======== SOURCE RECORDS ========

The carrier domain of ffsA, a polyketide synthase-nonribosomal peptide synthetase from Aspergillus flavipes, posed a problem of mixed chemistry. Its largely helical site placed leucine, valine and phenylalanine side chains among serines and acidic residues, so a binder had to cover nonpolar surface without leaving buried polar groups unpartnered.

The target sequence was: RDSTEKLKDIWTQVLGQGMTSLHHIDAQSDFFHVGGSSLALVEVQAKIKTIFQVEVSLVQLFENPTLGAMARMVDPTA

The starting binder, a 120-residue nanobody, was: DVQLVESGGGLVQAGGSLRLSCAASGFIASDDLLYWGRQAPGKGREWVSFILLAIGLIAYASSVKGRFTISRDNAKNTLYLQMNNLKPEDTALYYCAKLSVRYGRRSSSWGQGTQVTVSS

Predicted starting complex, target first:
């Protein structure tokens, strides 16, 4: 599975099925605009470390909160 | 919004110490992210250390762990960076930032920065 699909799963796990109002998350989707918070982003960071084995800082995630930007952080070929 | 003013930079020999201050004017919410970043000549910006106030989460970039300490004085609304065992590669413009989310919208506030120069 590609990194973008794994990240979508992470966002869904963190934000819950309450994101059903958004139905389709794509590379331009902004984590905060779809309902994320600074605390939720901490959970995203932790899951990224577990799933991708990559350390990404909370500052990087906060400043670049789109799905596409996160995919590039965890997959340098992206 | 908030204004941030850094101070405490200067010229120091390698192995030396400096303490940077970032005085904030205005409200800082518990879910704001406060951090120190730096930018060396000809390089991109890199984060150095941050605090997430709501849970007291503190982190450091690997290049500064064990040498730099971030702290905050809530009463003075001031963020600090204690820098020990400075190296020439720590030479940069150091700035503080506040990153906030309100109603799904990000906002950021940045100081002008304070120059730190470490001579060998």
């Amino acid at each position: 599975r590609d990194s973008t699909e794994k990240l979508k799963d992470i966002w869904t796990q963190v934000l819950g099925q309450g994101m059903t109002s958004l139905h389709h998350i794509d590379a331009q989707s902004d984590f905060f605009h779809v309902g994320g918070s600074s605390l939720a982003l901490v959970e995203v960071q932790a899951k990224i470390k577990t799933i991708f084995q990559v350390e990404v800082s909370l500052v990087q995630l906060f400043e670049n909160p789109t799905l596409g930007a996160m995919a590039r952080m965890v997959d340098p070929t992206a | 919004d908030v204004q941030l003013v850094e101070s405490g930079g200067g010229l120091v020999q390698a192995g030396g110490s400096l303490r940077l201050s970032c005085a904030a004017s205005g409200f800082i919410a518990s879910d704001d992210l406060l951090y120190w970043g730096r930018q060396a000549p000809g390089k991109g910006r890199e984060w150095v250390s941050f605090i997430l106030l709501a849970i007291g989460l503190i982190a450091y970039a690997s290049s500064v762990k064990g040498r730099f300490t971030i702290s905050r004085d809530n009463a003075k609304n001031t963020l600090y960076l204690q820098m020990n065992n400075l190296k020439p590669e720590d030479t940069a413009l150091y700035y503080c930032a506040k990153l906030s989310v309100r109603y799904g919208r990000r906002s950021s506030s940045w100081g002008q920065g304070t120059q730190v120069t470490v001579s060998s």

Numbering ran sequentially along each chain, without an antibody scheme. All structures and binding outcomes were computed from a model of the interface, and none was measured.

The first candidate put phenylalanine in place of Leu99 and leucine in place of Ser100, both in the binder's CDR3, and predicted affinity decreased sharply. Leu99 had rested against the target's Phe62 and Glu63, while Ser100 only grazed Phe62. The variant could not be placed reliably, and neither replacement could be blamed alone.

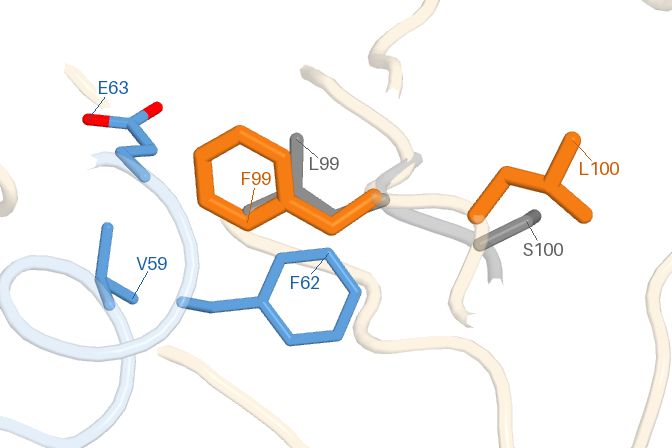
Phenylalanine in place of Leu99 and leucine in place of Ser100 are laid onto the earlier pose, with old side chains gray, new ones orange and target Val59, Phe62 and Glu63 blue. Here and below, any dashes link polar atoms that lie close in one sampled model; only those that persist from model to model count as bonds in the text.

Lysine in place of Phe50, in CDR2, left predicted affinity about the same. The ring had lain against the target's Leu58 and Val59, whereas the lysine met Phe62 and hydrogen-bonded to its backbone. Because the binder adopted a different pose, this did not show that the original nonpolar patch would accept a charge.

========

EXERCISE DESCRIPTION: From the start of the data to the line that holds "Predicted starting complex, target", retype each line exactly, with both ends included.

REPLY TO THE EXERCISE:
The carrier domain of ffsA, a polyketide synthase-nonribosomal peptide synthetase from Aspergillus flavipes, posed a problem of mixed chemistry. Its largely helical site placed leucine, valine and phenylalanine side chains among serines and acidic residues, so a binder had to cover nonpolar surface without leaving buried polar groups unpartnered.

The target sequence was: RDSTEKLKDIWTQVLGQGMTSLHHIDAQSDFFHVGGSSLALVEVQAKIKTIFQVEVSLVQLFENPTLGAMARMVDPTA

The starting binder, a 120-residue nanobody, was: DVQLVESGGGLVQAGGSLRLSCAASGFIASDDLLYWGRQAPGKGREWVSFILLAIGLIAYASSVKGRFTISRDNAKNTLYLQMNNLKPEDTALYYCAKLSVRYGRRSSSWGQGTQVTVSS

Predicted starting complex, target first:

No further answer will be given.